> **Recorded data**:
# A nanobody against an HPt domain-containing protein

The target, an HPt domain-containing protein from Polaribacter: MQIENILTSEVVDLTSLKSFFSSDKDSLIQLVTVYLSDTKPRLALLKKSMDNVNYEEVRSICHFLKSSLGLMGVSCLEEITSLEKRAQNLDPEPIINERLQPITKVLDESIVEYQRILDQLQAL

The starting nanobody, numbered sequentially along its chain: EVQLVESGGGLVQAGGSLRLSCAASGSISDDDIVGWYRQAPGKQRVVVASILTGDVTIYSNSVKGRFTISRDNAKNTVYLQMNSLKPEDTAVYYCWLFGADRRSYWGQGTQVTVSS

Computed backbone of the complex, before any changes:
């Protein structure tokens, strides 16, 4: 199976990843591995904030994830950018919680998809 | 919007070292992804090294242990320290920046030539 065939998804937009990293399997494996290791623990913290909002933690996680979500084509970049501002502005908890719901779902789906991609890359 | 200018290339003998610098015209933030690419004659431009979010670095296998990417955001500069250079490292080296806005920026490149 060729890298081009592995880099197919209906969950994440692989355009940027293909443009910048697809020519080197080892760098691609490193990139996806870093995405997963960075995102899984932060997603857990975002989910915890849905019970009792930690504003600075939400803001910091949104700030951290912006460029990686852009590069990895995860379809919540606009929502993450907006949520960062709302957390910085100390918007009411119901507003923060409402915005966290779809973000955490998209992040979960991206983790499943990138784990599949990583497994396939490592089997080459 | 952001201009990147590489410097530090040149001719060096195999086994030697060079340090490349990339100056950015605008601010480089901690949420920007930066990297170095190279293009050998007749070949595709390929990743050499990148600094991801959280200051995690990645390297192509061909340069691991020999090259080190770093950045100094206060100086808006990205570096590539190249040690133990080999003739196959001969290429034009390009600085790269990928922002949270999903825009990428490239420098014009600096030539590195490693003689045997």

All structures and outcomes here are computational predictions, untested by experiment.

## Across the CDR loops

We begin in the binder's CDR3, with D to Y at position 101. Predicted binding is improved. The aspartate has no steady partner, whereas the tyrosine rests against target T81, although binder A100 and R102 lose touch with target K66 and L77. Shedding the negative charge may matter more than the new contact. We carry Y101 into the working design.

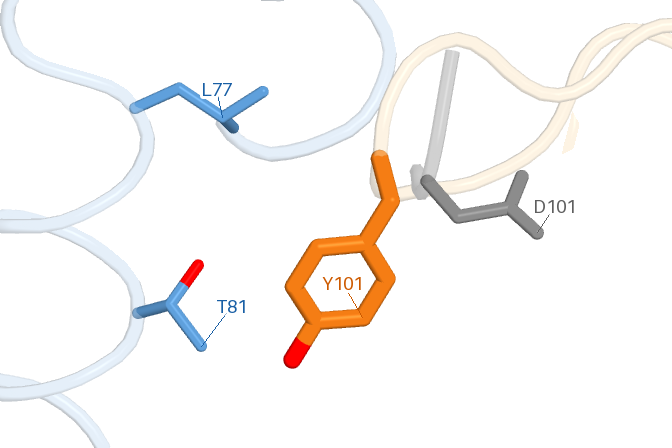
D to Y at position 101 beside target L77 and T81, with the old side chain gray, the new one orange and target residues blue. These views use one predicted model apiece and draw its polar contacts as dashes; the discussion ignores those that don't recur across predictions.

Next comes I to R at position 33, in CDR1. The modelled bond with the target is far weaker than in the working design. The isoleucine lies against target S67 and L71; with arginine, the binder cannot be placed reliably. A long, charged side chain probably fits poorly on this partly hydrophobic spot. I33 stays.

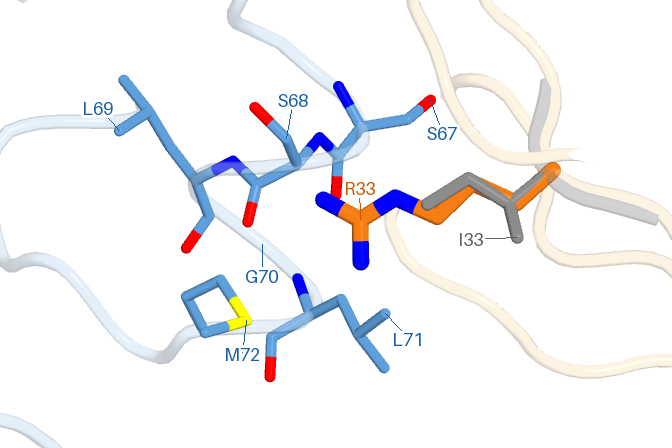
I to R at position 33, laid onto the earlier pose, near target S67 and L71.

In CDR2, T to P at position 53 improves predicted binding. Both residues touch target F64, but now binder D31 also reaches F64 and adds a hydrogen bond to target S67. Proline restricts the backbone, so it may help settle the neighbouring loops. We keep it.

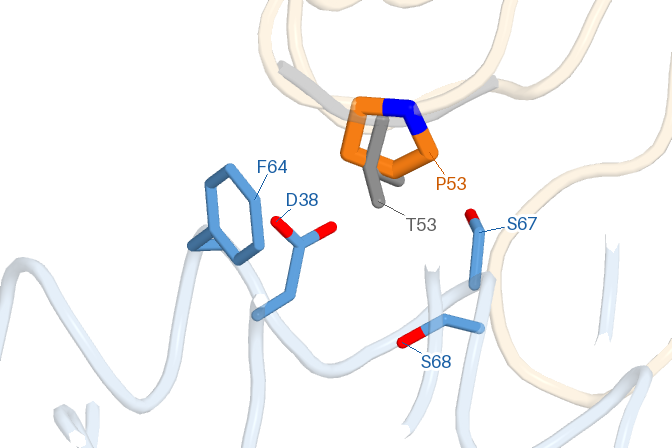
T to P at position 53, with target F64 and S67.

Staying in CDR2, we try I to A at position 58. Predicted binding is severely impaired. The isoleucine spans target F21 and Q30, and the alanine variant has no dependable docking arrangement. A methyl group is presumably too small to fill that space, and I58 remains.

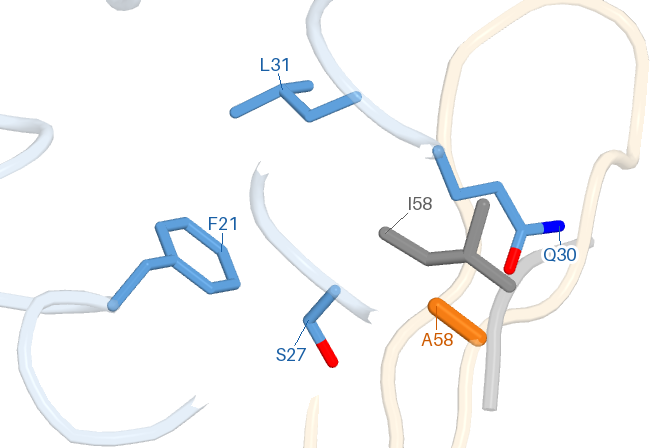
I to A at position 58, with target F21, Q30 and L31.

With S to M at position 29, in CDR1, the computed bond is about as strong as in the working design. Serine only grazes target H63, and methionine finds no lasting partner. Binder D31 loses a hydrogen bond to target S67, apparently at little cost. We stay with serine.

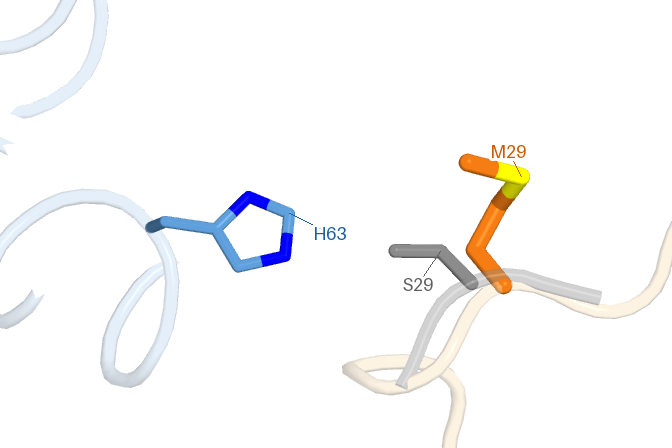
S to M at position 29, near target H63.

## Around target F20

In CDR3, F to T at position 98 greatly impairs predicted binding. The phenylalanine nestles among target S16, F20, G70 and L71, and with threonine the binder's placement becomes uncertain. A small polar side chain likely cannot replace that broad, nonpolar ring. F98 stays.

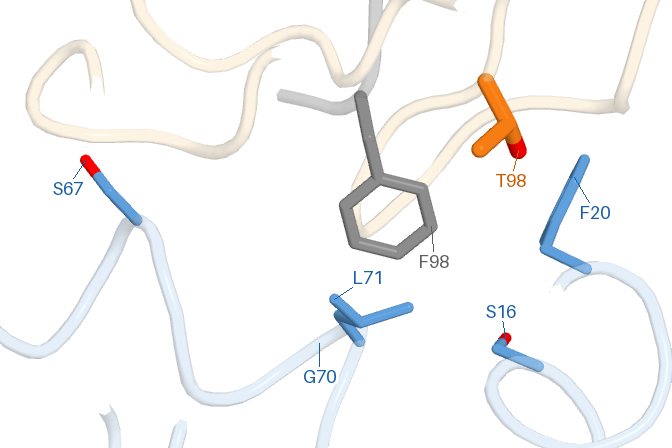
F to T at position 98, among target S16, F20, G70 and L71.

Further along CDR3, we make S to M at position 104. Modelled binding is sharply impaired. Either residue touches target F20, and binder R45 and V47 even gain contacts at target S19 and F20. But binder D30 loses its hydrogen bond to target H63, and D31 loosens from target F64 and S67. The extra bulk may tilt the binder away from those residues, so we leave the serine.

> **WORK TASK**:
Every line above must appear in the answer unchanged, and no picture may appear in it.

> **ANSWER TO THIS TASK**:
# A nanobody against an HPt domain-containing protein

The target, an HPt domain-containing protein from Polaribacter: MQIENILTSEVVDLTSLKSFFSSDKDSLIQLVTVYLSDTKPRLALLKKSMDNVNYEEVRSICHFLKSSLGLMGVSCLEEITSLEKRAQNLDPEPIINERLQPITKVLDESIVEYQRILDQLQAL

The starting nanobody, numbered sequentially along its chain: EVQLVESGGGLVQAGGSLRLSCAASGSISDDDIVGWYRQAPGKQRVVVASILTGDVTIYSNSVKGRFTISRDNAKNTVYLQMNSLKPEDTAVYYCWLFGADRRSYWGQGTQVTVSS

Computed backbone of the complex, before any changes:
């Protein structure tokens, strides 16, 4: 199976990843591995904030994830950018919680998809 | 919007070292992804090294242990320290920046030539 065939998804937009990293399997494996290791623990913290909002933690996680979500084509970049501002502005908890719901779902789906991609890359 | 200018290339003998610098015209933030690419004659431009979010670095296998990417955001500069250079490292080296806005920026490149 060729890298081009592995880099197919209906969950994440692989355009940027293909443009910048697809020519080197080892760098691609490193990139996806870093995405997963960075995102899984932060997603857990975002989910915890849905019970009792930690504003600075939400803001910091949104700030951290912006460029990686852009590069990895995860379809919540606009929502993450907006949520960062709302957390910085100390918007009411119901507003923060409402915005966290779809973000955490998209992040979960991206983790499943990138784990599949990583497994396939490592089997080459 | 952001201009990147590489410097530090040149001719060096195999086994030697060079340090490349990339100056950015605008601010480089901690949420920007930066990297170095190279293009050998007749070949595709390929990743050499990148600094991801959280200051995690990645390297192509061909340069691991020999090259080190770093950045100094206060100086808006990205570096590539190249040690133990080999003739196959001969290429034009390009600085790269990928922002949270999903825009990428490239420098014009600096030539590195490693003689045997």

All structures and outcomes here are computational predictions, untested by experiment.

## Across the CDR loops

We begin in the binder's CDR3, with D to Y at position 101. Predicted binding is improved. The aspartate has no steady partner, whereas the tyrosine rests against target T81, although binder A100 and R102 lose touch with target K66 and L77. Shedding the negative charge may matter more than the new contact. We carry Y101 into the working design.

D to Y at position 101 beside target L77 and T81, with the old side chain gray, the new one orange and target residues blue. These views use one predicted model apiece and draw its polar contacts as dashes; the discussion ignores those that don't recur across predictions.

Next comes I to R at position 33, in CDR1. The modelled bond with the target is far weaker than in the working design. The isoleucine lies against target S67 and L71; with arginine, the binder cannot be placed reliably. A long, charged side chain probably fits poorly on this partly hydrophobic spot. I33 stays.

I to R at position 33, laid onto the earlier pose, near target S67 and L71.

In CDR2, T to P at position 53 improves predicted binding. Both residues touch target F64, but now binder D31 also reaches F64 and adds a hydrogen bond to target S67. Proline restricts the backbone, so it may help settle the neighbouring loops. We keep it.

T to P at position 53, with target F64 and S67.

Staying in CDR2, we try I to A at position 58. Predicted binding is severely impaired. The isoleucine spans target F21 and Q30, and the alanine variant has no dependable docking arrangement. A methyl group is presumably too small to fill that space, and I58 remains.

I to A at position 58, with target F21, Q30 and L31.

With S to M at position 29, in CDR1, the computed bond is about as strong as in the working design. Serine only grazes target H63, and methionine finds no lasting partner. Binder D31 loses a hydrogen bond to target S67, apparently at little cost. We stay with serine.

S to M at position 29, near target H63.

## Around target F20

In CDR3, F to T at position 98 greatly impairs predicted binding. The phenylalanine nestles among target S16, F20, G70 and L71, and with threonine the binder's placement becomes uncertain. A small polar side chain likely cannot replace that broad, nonpolar ring. F98 stays.

F to T at position 98, among target S16, F20, G70 and L71.

Further along CDR3, we make S to M at position 104. Modelled binding is sharply impaired. Either residue touches target F20, and binder R45 and V47 even gain contacts at target S19 and F20. But binder D30 loses its hydrogen bond to target H63, and D31 loosens from target F64 and S67. The extra bulk may tilt the binder away from those residues, so we leave the serine.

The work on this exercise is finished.